Using pressure decay with energy economics

Decay calculations become much more valuable when tied to dollars. If steam mass loss is estimated from pressure and volume data, then thermal loss can be approximated by multiplying by effective steam enthalpy content. Even a modest leak that appears small in pressure units can represent continuous heat loss over long operating hours. Plants running 8,000 hours per year can accumulate major fuel penalties from issues that were initially dismissed as minor.

A useful rule of thumb from U.S. industrial efficiency guidance is that feedwater temperature and steam system optimization have direct fuel impacts. If deaerator pressure behavior causes colder feedwater or unstable operation, burner demand increases to recover the same steam output.

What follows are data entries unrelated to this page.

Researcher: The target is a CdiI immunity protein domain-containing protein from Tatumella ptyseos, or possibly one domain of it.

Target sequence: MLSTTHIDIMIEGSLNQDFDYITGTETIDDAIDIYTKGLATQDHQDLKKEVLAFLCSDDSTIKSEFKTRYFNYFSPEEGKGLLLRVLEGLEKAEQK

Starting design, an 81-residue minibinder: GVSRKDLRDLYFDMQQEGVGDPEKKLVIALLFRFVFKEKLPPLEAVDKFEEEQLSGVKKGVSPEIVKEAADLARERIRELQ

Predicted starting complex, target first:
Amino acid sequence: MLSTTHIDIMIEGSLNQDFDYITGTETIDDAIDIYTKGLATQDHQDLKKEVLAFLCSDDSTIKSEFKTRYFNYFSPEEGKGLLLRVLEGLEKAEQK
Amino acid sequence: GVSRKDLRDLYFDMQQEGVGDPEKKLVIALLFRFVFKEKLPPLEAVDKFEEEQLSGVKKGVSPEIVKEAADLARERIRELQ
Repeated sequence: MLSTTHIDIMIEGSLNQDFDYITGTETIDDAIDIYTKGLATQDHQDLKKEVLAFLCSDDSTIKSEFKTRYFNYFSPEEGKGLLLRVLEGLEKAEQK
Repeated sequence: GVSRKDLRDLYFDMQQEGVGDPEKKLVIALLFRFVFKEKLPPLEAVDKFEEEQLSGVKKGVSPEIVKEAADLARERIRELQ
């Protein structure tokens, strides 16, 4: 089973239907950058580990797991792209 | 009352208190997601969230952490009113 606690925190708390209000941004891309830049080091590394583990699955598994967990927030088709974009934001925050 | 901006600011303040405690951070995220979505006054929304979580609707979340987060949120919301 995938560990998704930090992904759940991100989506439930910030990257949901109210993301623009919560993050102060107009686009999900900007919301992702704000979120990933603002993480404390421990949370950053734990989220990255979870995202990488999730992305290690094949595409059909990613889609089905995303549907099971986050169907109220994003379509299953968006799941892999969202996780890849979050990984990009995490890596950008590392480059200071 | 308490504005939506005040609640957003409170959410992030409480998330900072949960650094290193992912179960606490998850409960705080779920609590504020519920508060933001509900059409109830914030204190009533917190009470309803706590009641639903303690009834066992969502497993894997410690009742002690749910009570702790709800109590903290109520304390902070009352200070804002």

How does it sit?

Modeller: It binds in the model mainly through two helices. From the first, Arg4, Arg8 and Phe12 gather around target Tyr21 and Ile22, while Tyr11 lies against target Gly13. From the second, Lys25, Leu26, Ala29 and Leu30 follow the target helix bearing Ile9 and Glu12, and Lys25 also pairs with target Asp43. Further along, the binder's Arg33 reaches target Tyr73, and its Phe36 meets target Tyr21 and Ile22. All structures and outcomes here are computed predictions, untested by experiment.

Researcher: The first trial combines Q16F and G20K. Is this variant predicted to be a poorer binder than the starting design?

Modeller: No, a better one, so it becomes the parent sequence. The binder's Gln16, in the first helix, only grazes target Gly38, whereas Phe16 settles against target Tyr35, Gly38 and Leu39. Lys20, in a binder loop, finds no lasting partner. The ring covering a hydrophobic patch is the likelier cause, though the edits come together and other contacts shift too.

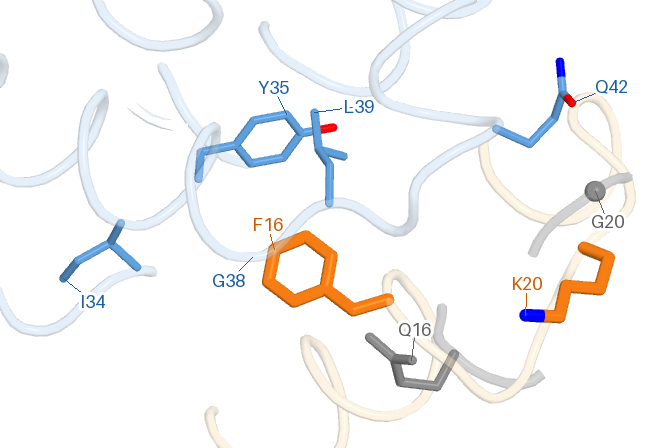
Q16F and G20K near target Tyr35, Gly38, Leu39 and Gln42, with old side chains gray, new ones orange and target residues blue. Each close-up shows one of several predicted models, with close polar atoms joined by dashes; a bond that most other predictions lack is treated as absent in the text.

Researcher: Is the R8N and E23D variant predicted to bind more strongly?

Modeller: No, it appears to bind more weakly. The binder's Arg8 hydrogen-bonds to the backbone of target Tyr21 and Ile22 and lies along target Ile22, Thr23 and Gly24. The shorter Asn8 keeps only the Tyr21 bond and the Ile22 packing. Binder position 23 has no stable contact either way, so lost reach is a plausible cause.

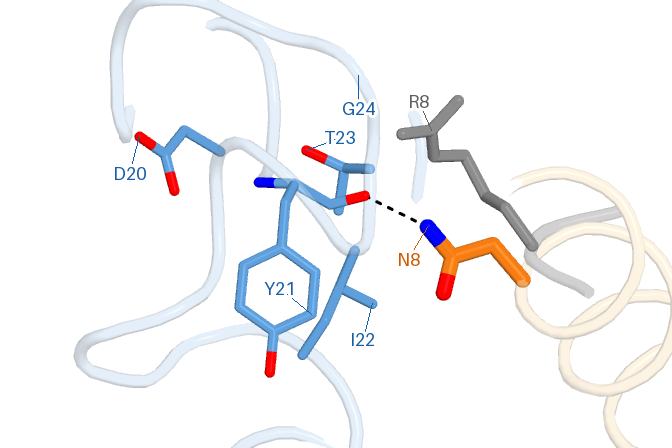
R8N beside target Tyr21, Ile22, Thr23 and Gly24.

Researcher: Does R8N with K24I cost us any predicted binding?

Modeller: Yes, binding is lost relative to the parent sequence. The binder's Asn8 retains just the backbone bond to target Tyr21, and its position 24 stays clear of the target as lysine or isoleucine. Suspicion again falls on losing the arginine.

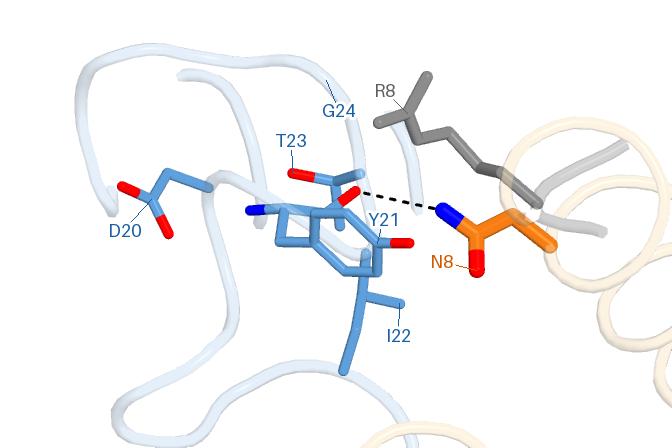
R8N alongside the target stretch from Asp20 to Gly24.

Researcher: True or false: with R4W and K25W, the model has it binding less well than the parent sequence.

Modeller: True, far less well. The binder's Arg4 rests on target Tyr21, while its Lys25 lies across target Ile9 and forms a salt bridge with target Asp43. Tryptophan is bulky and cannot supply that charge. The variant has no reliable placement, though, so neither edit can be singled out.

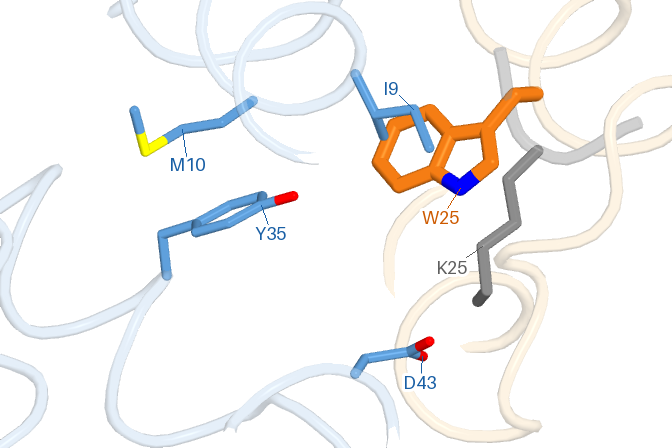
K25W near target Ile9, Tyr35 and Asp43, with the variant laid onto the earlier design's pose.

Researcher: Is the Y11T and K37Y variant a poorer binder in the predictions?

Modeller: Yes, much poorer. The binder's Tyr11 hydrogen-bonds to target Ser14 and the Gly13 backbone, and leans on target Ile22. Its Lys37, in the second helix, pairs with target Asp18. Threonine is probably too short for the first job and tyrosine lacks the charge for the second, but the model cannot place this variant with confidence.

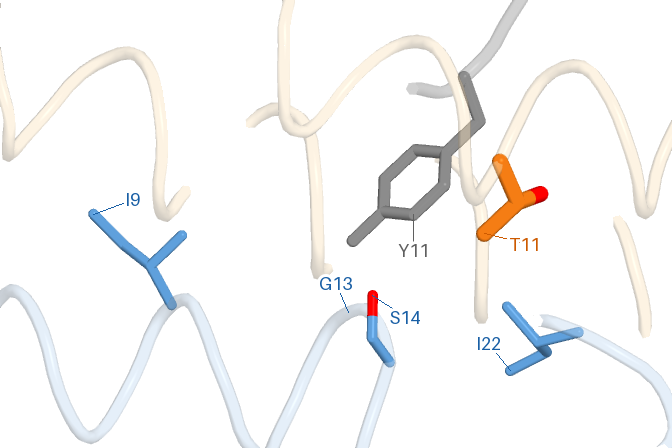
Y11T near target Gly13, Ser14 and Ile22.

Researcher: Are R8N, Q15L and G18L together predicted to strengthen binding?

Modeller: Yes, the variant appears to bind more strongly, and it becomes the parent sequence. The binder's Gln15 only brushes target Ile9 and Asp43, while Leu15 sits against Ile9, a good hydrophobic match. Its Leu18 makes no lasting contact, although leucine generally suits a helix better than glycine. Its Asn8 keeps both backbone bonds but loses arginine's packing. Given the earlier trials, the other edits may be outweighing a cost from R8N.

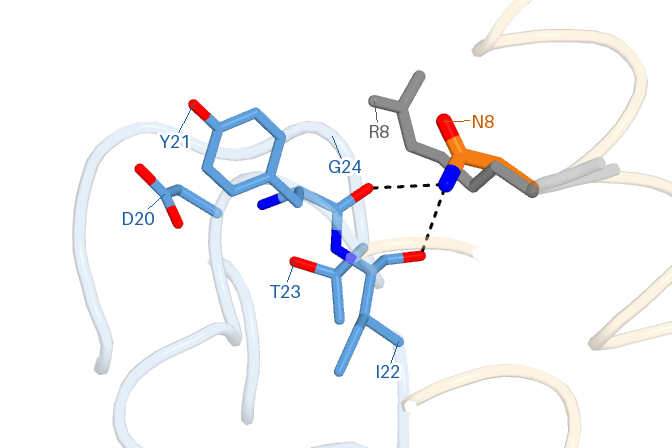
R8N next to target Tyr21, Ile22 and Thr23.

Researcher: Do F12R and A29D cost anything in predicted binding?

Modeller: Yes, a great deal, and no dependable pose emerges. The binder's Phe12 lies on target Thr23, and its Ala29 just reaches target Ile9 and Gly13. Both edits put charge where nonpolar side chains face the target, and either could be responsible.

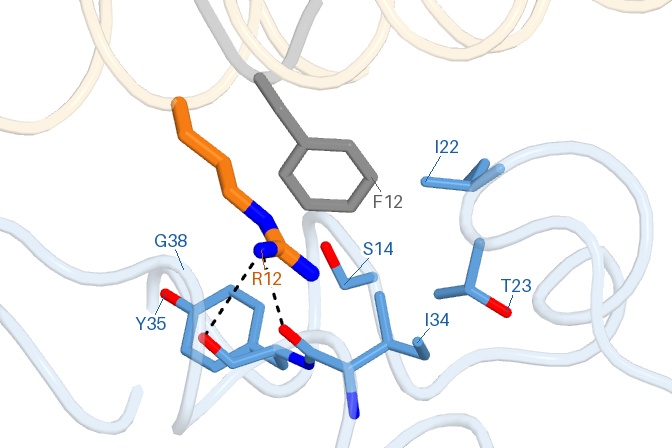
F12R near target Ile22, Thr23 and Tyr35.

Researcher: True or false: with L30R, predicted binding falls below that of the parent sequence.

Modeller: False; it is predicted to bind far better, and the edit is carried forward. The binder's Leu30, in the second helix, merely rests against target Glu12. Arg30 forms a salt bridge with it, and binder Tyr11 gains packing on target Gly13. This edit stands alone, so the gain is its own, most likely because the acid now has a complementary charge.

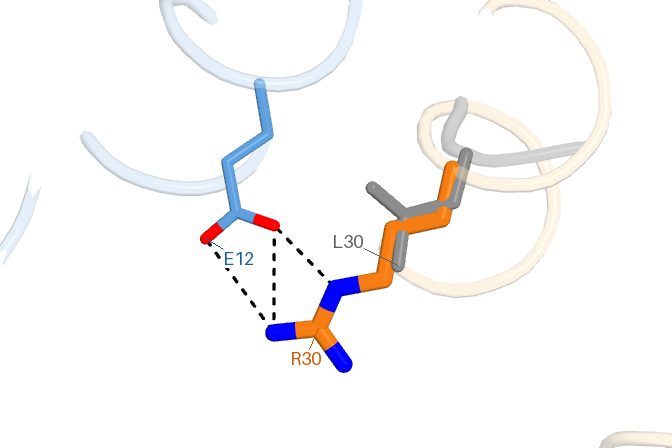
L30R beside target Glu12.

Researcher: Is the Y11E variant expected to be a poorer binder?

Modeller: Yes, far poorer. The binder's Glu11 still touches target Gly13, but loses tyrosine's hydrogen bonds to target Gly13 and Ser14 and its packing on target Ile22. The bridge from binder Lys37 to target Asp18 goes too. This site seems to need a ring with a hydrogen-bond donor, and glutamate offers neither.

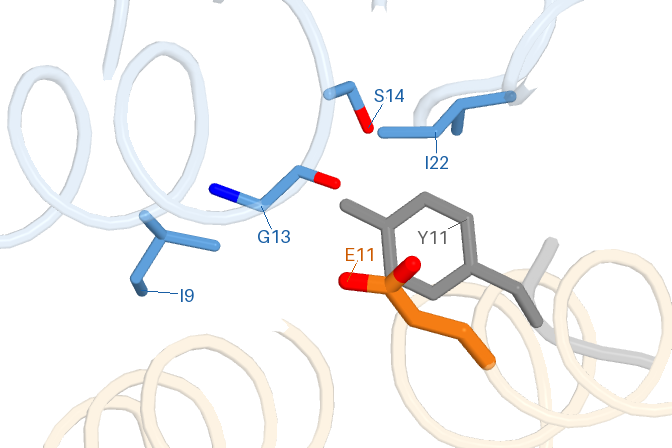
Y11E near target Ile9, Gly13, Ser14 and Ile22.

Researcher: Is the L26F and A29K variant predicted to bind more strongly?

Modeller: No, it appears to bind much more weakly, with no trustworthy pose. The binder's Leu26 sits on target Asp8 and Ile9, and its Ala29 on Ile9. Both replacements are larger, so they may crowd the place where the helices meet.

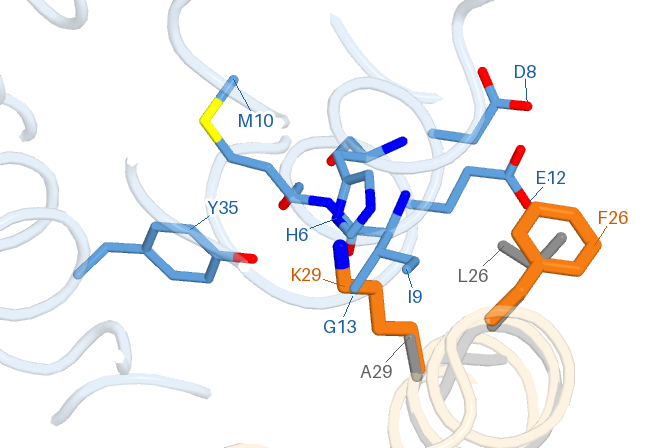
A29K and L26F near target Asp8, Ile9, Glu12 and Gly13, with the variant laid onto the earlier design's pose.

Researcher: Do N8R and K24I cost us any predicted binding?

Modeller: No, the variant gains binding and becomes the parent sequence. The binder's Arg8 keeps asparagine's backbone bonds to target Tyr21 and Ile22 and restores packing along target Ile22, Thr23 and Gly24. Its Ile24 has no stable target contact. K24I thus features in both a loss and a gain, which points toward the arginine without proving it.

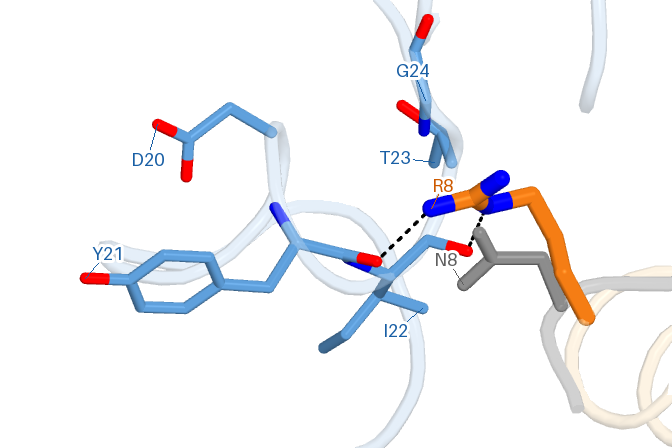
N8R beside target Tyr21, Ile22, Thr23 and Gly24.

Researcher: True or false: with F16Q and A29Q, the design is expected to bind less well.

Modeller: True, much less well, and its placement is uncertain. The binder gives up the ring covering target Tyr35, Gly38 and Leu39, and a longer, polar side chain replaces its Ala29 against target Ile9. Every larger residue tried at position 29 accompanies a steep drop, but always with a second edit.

Tracking decay and correcting leaks can therefore support both reliability and decarbonization goals.

Best practices for trending and governance

1. Use a fixed test duration each time for consistency.
2. Record ambient and operating context with each test.
3. Store data in a historian or CMMS with equipment tags.
4. Trend both absolute decay rate and normalized percent/hour.
5. Correlate decay excursions with oxygen analyzer trends.
6. Tie inspection findings to measured performance changes.
7. Set escalation triggers for repeat failures or rapid drift.

Frequent calculation mistakes to avoid

• Mixing gauge and absolute pressure in the same equation.
• Using inconsistent units without conversion.
• Ignoring temperature in mass loss estimation.
• Comparing tests with different durations as if equivalent.
• Failing to account for known valve lineups between tests.
• Assuming linear pressure behavior over long windows without checking actual trend shape.

Authoritative technical references

For deeper engineering references and property validation, consult:

• U.S. Department of Energy: Industrial Steam System Resources
• NIST Chemistry WebBook: Fluid and Thermophysical Property Data
• Ohio University Thermodynamic Property Tables

Final engineering perspective

Deaerator pressure decay calculation is simple enough for routine field use but powerful enough to support advanced reliability programs. The strongest approach combines basic pressure-drop math, corrected units, mass and thermal interpretation, and disciplined trending. When linked to oxygen control, corrosion outcomes, and fuel performance, this metric becomes a high-value indicator for both maintenance and operations teams.

Use the calculator above to standardize your test process. Keep thresholds practical, but strict enough to protect chemistry and equipment life. Most importantly, compare each new test with your own historical baseline. The trend over time is often more informative than a single isolated result.